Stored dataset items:
^^^^^^^^^^^^^^^^
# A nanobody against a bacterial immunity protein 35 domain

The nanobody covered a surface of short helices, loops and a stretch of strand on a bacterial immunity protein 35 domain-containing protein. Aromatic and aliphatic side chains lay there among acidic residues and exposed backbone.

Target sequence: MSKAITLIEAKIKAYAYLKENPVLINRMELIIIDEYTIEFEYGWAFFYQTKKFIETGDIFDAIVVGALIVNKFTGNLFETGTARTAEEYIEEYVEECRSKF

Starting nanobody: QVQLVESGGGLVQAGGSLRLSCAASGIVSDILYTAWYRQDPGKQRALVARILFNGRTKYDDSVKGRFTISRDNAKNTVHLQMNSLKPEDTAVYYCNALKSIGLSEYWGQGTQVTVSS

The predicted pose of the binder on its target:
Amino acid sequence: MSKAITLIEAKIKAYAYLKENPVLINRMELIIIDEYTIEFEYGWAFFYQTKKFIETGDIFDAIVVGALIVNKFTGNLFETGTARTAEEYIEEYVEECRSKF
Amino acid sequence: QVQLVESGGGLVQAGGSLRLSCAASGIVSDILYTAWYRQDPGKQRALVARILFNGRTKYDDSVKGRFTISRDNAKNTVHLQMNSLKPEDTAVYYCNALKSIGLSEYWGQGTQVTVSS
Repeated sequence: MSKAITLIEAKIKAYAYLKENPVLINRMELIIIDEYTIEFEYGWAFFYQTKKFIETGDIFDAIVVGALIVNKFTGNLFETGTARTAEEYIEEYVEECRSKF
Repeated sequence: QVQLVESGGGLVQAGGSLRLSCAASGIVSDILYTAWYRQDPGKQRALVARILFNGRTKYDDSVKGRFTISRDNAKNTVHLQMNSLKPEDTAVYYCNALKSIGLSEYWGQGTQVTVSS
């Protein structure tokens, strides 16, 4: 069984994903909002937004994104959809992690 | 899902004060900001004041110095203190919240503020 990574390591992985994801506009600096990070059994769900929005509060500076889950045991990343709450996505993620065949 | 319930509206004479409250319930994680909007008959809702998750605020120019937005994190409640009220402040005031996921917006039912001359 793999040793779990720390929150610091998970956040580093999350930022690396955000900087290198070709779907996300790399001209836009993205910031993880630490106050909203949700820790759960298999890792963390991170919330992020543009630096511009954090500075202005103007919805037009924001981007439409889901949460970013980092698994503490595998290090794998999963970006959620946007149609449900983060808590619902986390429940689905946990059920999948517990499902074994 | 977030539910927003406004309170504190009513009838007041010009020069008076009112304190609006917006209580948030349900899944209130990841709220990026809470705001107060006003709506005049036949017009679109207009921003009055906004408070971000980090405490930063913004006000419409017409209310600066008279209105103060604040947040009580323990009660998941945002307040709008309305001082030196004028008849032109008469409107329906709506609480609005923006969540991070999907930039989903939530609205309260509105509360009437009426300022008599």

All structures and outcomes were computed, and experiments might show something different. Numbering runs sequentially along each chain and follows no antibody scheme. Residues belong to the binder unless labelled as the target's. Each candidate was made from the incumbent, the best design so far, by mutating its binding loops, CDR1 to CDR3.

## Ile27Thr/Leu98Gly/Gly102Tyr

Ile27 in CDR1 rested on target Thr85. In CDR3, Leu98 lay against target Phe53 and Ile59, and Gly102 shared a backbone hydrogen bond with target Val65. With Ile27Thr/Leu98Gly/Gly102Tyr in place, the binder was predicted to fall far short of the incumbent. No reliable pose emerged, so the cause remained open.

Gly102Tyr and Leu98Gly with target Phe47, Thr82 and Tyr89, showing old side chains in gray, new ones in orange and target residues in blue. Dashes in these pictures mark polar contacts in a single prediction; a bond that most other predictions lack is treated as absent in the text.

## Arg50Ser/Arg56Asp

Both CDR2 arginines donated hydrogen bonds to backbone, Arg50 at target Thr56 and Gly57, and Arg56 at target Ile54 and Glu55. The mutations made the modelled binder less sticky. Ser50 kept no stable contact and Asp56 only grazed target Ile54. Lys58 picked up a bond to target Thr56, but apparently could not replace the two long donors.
^^^^^^^^^^^^^^^^
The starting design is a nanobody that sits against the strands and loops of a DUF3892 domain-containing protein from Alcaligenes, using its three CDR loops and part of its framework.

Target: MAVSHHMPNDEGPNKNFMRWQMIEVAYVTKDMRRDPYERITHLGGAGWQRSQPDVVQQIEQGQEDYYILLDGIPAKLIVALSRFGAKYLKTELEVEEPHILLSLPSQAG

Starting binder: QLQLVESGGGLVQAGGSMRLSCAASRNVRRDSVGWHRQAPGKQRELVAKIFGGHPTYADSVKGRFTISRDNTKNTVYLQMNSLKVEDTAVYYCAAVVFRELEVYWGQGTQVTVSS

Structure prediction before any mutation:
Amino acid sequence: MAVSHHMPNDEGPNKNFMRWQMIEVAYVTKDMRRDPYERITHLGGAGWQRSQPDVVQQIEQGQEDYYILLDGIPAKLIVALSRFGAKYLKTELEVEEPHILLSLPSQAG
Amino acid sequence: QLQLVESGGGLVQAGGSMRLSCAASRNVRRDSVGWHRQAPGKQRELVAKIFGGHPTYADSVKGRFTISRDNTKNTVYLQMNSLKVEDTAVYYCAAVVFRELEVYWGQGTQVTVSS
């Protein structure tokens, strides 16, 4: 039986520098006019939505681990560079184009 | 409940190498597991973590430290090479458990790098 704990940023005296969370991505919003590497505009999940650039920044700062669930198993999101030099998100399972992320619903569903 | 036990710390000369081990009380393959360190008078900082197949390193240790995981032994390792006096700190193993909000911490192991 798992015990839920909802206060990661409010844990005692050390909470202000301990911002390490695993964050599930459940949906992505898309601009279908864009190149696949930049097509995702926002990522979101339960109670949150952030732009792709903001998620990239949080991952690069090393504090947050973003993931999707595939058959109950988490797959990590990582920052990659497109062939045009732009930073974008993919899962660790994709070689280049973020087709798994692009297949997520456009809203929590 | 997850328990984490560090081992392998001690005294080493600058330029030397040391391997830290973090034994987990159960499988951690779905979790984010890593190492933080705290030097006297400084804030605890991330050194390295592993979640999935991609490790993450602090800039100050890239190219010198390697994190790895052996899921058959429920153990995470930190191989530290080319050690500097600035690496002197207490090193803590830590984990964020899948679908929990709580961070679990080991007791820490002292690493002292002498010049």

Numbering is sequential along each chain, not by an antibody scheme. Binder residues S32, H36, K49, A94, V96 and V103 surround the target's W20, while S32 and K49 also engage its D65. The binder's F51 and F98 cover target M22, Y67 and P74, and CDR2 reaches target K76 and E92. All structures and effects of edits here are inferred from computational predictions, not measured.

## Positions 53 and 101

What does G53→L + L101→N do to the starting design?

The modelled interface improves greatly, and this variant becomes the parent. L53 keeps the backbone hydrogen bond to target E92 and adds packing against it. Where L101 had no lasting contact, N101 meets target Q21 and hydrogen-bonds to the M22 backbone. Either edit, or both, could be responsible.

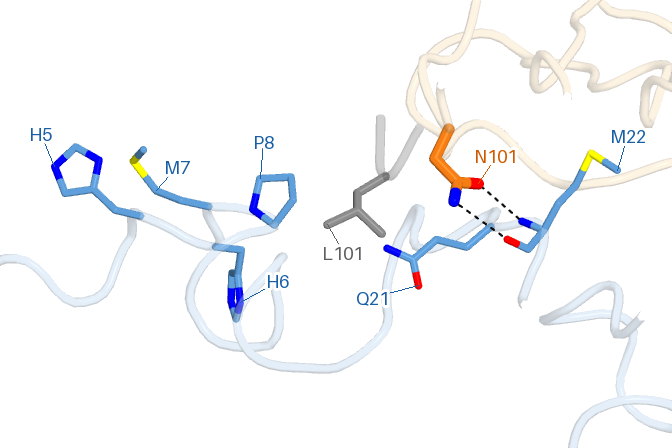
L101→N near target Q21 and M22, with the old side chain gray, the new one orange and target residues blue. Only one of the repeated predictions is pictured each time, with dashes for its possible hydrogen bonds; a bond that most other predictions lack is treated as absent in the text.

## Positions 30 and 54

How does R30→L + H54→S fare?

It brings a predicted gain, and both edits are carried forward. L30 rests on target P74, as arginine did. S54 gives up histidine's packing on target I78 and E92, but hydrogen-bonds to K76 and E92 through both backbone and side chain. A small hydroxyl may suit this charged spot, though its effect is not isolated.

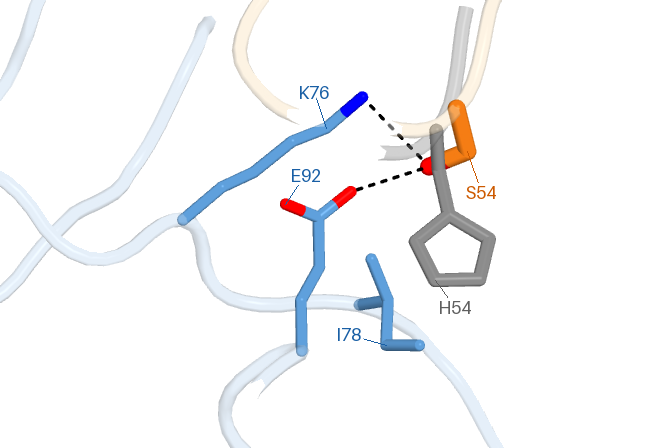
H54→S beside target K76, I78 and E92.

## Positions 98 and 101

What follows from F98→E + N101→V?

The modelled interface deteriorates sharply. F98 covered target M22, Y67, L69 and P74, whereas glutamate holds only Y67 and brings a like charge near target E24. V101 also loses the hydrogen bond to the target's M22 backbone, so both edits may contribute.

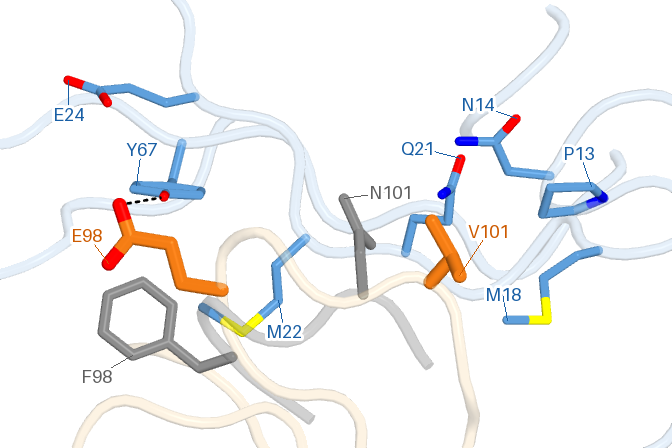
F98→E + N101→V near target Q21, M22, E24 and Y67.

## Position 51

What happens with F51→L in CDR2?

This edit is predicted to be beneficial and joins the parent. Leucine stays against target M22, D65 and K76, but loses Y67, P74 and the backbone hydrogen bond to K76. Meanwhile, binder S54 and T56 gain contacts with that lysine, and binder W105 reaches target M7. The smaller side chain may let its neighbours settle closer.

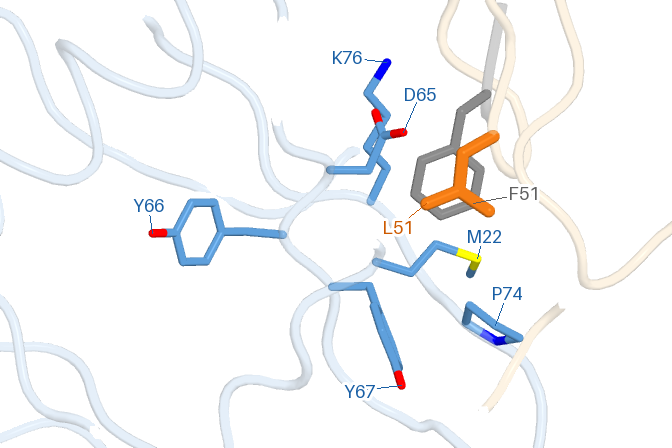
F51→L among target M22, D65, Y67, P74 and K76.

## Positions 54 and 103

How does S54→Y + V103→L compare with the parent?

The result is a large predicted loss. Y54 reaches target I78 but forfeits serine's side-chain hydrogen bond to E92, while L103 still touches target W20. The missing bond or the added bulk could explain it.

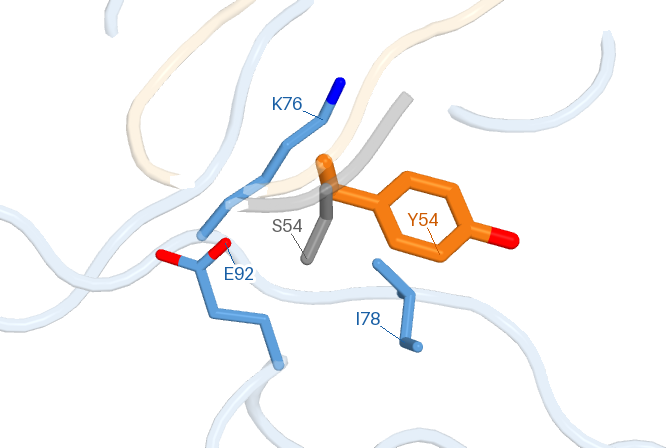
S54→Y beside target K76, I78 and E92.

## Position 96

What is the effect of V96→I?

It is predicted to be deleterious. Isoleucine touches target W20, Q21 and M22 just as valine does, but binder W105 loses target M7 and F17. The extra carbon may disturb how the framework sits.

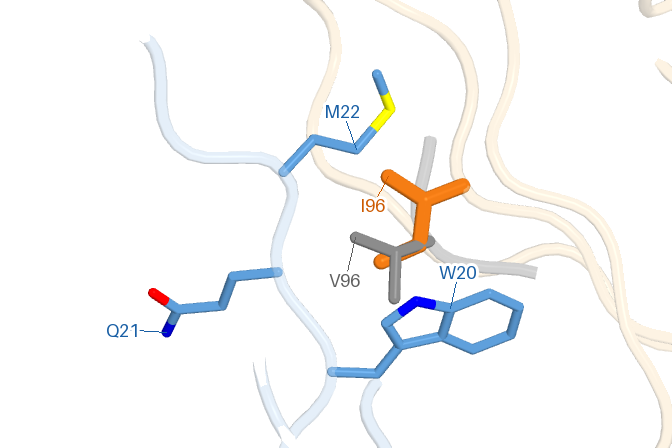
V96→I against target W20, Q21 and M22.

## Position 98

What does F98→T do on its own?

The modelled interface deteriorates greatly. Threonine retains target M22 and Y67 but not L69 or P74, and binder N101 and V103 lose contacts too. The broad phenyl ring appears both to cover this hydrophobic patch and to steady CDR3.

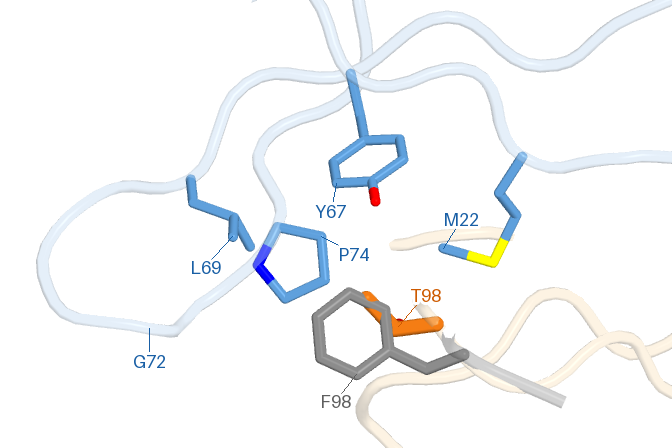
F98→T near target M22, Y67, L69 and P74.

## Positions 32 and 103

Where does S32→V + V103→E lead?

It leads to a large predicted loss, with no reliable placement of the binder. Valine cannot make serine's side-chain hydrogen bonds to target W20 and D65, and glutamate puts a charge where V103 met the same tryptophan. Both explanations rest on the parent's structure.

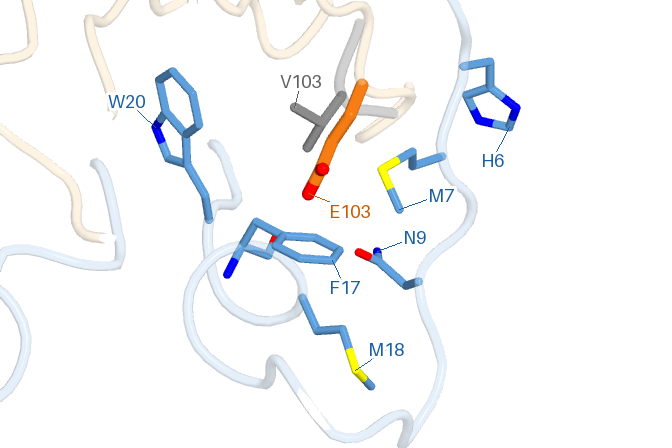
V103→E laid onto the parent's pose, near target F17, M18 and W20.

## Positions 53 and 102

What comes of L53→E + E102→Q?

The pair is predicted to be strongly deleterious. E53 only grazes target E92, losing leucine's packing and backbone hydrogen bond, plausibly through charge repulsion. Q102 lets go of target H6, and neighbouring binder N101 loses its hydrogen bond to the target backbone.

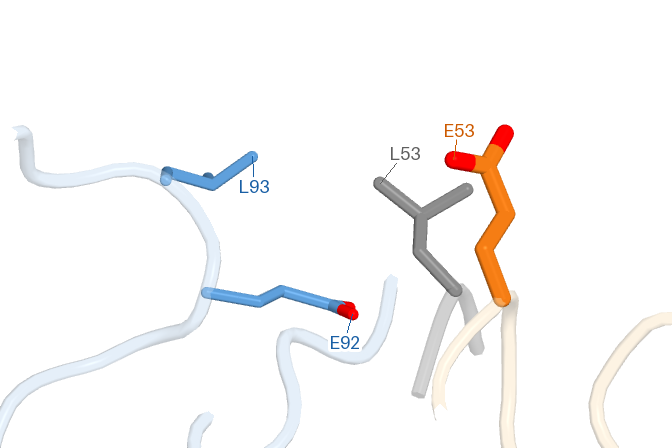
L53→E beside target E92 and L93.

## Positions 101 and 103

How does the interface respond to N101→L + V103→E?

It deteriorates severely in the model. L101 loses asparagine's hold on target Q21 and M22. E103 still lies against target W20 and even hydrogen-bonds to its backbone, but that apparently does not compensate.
^^^^^^^^^^^^^^^^
Exercise prompt
From the entries above, tally every line holding the string "QVQLVESGGGLVQAGGSLRLSCAASGIVSDILYTAWYRQDPGKQRALVARILFNGRTKYDDSVKGRFTISRDNAKNTVHLQMNSLKPEDTAVYYCNALKSIGLSEYWGQGTQVTVSS". Give only the count.

Answer below
3